PHP: This is another server-based language. It is frequently the language used to write open source (e.g., nonprofit, community-created) programs found on the Web, including MediaWiki (the software that runs the Wikipedia), and the popular blog software WordPress. While PHP functionality can be installed on Windows servers, it is native to the Linux server environment and commonly used there.
Java/Java Applets: Java is a programming language similar to C++. Developed by Sun Microsystems, the aim of Java is to create programs that will be platform independent. The Java motto is, "Write once, run anywhere." A perfect Java program should work equally well on a Windows, Apple, Unix, or Linux server, and so on, without any additional programming. This goal has yet to be realized. Java can be used to write applications for both Web and non-Web use.
Web-based Java applications are usually in the form of Java servlets. These are small Java programs fetched from within a Web page that can be downloaded from a server and run on a Java-compatible Web browser. A Web page that links to a Java servlet has the file extension .jsp.
XML: XML (eXtensible Markup Language) is a mark-up language that enables Web designers to create customized tags to provide functionality not available with HTML alone. XML is a language of data structure and exchange, and allows developers to separate form from content. With XML, the same content can be formatted for multiple applications. In May 1999, the W3 Consortium announced that HTML 4.0 has been recast as an XML application called XHTML.
SQL (Structured Query Language): This is a language that focuses on extracting data from databases. Programmers write statements called queries that retrieve data from the tables in the database. Some Web sites are created extensively or entirely from data stored in database tables. You can often tell that a SQL query has produced data on a page by the presence of a question mark (?) and a record number in the URL, as the example below illustrates.
Programs on the Web can be flexible. Sometimes they are combined with each other to form ehanced presentations. These are known as mashups.
A mashup is a Web application or Web page that combines data from two or more external sources. Mashups give you access in one place to information available in multiple places.
There are all kinds of mashups on the Web. One example is Earthquakes In The Last week, a mashup derived from data from the U.S. Geological Survey along with Google Maps. Another is Mashpedia, a mashup of the Wikipedia encylopedia along with current information gathered from the social Web.
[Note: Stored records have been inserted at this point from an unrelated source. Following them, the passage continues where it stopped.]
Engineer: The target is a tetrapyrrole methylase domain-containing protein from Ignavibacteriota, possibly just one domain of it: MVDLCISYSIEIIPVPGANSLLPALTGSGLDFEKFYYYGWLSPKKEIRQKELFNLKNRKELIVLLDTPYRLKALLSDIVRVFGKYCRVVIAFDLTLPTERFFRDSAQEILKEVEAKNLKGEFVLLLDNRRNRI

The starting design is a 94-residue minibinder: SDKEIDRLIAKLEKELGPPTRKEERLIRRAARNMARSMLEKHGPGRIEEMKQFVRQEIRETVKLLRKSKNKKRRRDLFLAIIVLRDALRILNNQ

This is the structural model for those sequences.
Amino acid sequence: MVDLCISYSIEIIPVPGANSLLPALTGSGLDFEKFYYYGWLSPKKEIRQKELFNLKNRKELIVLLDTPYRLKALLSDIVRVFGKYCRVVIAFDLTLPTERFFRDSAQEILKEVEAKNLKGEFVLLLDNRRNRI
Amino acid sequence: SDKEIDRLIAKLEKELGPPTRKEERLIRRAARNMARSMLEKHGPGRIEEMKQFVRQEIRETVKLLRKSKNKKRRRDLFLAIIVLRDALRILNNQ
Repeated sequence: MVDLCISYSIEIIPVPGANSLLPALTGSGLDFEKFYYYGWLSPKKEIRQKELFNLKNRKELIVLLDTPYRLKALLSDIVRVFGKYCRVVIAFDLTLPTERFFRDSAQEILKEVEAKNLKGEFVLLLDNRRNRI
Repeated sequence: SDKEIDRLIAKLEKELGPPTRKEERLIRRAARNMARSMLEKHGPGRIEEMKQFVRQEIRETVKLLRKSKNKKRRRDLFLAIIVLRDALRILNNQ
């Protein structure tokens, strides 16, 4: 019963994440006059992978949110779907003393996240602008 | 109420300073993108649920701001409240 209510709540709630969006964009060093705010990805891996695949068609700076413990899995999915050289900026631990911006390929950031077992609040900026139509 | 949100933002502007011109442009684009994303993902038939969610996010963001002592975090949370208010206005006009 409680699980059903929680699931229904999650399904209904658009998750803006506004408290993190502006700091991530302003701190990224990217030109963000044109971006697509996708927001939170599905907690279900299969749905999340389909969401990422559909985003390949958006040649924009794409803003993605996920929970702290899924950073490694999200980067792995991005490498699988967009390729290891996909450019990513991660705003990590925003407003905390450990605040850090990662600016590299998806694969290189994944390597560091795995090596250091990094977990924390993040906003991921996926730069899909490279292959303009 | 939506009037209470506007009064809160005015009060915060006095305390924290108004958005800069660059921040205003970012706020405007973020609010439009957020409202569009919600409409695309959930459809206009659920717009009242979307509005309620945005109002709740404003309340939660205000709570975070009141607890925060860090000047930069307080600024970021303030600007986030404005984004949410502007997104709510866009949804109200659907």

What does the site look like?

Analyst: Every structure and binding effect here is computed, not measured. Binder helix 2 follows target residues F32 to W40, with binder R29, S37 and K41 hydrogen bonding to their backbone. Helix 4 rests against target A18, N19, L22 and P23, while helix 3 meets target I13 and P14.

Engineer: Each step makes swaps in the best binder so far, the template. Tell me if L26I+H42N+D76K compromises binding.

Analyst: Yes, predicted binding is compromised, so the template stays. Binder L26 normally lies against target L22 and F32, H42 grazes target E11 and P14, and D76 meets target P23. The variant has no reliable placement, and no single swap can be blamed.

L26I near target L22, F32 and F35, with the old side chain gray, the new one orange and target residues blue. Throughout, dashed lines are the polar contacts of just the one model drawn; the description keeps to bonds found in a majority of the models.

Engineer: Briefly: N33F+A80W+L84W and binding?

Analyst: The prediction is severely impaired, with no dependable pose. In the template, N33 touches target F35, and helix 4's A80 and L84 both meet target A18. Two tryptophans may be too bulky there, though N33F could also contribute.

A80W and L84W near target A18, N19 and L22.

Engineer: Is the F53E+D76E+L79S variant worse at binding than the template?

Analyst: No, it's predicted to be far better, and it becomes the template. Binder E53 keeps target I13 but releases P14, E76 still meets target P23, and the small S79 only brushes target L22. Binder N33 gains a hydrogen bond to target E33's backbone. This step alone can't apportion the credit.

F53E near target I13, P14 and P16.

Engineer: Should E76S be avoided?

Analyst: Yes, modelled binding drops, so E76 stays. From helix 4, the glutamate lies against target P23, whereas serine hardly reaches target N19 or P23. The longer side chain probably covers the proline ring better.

Last but not least: Applications (apps)
Applications, commonly called apps, are small programs that run within various online environments. These programs allow you to enjoy functionalities that enhance your experience within that environment.
Social networking sites often make use of apps. For example, Facebook is well-known for featuring thousands of apps created by Facebook or outside developers. These apps allow you to play games, shop, form issues-based communities, find family or classmates, etc.
Mobile phones are another environment within which apps are both popular and useful. In fact, no decent mobile phone these days comes without the option to add apps. A good example is the iPhone, which offers hundreds of thousands of apps in all sorts of areas, from work and education to travel, lifestyle, entertainment, and so on. Also take a look at the Android Market site to browse the apps available for the Droid phone. It is safe to say that apps make the mobile phone what it is today.
Apps are a very fast-growing area of the networked experience. Some observers believe that apps will be a focus of developments in the online world in the coming years.